Exercise details: Which lines in the records below contain the word "left"? Copy each of them.
┌──
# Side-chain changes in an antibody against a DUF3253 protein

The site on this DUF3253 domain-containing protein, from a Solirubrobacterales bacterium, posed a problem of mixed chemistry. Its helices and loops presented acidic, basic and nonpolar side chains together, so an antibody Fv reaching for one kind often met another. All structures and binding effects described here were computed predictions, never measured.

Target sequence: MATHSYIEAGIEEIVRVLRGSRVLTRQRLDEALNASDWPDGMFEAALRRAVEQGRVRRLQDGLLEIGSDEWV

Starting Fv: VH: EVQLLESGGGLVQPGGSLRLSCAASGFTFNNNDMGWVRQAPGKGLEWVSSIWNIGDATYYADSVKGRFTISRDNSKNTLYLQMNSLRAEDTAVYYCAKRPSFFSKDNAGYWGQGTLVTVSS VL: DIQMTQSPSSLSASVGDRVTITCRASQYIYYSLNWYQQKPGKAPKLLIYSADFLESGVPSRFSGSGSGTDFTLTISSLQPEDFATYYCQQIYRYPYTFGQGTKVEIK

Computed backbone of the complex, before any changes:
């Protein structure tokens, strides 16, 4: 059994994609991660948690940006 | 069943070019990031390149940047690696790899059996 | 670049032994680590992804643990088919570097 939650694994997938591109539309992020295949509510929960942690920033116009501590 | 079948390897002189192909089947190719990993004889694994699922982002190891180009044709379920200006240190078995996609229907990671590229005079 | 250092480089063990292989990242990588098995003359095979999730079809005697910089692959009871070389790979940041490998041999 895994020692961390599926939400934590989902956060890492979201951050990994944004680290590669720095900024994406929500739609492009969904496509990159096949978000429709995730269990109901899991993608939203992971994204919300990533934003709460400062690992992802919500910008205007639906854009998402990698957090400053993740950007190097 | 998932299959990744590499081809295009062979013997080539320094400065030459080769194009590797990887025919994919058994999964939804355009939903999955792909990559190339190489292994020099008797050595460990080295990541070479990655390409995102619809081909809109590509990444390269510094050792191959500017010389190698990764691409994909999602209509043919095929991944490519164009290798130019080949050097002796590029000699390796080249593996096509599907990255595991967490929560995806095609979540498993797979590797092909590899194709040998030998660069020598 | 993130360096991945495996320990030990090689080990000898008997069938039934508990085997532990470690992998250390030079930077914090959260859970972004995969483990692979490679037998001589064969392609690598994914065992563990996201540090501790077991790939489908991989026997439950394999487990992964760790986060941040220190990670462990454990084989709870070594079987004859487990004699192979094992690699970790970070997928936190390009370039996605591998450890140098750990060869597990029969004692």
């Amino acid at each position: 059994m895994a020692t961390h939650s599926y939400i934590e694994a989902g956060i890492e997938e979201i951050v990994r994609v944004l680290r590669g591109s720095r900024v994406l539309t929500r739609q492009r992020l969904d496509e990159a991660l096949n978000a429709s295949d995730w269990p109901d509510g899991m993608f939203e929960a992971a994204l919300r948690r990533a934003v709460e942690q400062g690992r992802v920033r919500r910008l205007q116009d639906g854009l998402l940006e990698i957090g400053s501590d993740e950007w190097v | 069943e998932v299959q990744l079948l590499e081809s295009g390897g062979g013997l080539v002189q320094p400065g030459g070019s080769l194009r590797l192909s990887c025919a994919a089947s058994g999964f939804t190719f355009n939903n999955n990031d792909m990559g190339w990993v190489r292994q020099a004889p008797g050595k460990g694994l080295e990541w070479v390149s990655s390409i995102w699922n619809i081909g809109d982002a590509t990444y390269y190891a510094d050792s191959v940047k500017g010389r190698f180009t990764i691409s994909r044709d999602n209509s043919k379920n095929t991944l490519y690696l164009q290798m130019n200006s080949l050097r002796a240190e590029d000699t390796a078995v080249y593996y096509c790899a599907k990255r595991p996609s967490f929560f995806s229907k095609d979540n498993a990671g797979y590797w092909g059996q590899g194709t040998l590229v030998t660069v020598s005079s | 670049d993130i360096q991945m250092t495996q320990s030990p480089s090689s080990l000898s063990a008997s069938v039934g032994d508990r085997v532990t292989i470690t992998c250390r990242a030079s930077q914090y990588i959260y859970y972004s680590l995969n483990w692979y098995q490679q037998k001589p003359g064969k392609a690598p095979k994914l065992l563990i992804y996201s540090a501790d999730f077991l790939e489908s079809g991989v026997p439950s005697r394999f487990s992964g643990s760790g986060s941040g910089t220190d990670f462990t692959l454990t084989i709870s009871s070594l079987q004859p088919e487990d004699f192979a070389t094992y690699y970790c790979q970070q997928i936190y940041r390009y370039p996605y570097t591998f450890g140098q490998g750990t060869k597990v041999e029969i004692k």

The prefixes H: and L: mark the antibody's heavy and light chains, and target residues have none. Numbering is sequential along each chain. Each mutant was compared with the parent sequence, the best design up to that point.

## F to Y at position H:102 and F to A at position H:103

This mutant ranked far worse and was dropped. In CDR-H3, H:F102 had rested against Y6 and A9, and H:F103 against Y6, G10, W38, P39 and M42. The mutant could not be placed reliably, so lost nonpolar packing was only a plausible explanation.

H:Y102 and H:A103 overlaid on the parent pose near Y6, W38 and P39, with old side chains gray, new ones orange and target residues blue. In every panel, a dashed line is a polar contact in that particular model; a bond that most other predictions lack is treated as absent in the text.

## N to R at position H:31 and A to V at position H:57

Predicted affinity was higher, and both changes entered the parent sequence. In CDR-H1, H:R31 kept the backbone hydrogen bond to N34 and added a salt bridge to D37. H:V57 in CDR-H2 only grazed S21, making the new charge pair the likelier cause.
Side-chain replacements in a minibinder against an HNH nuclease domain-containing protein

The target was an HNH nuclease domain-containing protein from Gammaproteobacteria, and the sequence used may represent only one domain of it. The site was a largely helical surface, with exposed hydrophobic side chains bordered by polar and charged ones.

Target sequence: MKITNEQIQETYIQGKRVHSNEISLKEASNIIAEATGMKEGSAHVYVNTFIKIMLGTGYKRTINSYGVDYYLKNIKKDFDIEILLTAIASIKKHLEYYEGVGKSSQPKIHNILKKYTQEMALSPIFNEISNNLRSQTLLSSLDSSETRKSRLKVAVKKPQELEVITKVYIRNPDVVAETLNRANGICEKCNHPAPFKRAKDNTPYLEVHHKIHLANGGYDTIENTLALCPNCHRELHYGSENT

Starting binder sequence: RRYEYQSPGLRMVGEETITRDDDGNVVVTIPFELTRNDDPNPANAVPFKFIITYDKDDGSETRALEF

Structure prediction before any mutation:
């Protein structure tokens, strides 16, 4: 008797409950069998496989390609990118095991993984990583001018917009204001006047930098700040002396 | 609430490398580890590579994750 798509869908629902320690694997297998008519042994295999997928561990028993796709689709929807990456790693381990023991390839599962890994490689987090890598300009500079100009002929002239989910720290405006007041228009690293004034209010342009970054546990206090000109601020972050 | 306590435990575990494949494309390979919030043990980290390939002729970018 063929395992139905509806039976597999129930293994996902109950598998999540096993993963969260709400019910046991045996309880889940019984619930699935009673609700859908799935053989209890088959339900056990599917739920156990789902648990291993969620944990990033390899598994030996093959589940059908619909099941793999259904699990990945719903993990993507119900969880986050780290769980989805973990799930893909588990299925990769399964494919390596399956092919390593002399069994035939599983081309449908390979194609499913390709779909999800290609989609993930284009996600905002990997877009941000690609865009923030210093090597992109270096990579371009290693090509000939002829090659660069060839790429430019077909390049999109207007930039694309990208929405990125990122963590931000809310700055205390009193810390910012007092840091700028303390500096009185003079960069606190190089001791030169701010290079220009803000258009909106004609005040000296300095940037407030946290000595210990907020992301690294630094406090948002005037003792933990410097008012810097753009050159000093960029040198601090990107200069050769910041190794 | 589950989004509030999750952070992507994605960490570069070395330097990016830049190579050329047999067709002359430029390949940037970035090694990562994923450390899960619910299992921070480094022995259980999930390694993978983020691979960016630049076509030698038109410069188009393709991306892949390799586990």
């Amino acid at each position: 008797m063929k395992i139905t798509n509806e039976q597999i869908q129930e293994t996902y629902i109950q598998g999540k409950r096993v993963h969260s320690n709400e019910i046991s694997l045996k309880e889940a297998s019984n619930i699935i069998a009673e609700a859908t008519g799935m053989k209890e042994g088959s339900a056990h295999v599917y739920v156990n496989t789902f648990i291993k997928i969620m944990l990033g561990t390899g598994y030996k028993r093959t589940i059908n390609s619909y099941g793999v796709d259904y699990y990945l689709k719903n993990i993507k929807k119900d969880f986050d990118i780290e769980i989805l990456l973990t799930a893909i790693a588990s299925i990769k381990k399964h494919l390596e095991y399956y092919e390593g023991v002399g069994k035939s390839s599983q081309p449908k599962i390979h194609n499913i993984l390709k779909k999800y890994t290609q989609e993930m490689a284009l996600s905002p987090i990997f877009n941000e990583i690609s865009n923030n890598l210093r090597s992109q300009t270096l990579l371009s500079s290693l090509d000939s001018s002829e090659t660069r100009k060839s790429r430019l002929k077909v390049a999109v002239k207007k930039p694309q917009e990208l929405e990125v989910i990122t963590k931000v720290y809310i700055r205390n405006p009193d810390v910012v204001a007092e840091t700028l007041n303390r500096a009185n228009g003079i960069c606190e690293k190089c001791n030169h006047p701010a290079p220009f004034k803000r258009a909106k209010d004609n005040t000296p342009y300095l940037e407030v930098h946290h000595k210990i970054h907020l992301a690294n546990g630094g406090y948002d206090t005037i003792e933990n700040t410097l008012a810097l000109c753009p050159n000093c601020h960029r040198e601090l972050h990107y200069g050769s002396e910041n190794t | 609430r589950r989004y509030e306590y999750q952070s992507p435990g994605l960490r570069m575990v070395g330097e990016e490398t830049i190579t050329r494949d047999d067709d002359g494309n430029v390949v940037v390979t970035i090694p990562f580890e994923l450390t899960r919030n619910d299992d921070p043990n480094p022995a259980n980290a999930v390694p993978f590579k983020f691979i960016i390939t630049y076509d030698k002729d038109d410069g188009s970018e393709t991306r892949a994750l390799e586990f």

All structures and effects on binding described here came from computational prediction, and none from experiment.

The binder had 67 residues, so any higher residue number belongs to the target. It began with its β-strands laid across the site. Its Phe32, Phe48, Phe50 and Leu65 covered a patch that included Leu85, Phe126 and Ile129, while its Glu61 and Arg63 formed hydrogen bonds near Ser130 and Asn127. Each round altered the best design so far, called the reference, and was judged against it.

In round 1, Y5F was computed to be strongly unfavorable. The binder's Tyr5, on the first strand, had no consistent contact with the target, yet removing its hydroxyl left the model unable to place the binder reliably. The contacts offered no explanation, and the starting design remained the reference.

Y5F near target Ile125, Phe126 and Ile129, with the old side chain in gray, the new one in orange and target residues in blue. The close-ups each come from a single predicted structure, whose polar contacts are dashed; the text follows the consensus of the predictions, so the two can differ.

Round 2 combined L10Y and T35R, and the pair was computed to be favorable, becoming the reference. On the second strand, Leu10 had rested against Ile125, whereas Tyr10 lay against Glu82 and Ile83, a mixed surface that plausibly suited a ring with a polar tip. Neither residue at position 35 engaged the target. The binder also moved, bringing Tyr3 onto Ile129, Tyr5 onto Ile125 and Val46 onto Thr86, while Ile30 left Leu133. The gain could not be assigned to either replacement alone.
└──
Result for this task:
In round 1, Y5F was computed to be strongly unfavorable. The binder's Tyr5, on the first strand, had no consistent contact with the target, yet removing its hydroxyl left the model unable to place the binder reliably. The contacts offered no explanation, and the starting design remained the reference.
Round 2 combined L10Y and T35R, and the pair was computed to be favorable, becoming the reference. On the second strand, Leu10 had rested against Ile125, whereas Tyr10 lay against Glu82 and Ile83, a mixed surface that plausibly suited a ring with a polar tip. Neither residue at position 35 engaged the target. The binder also moved, bringing Tyr3 onto Ile129, Tyr5 onto Ile125 and Val46 onto Thr86, while Ile30 left Leu133. The gain could not be assigned to either replacement alone.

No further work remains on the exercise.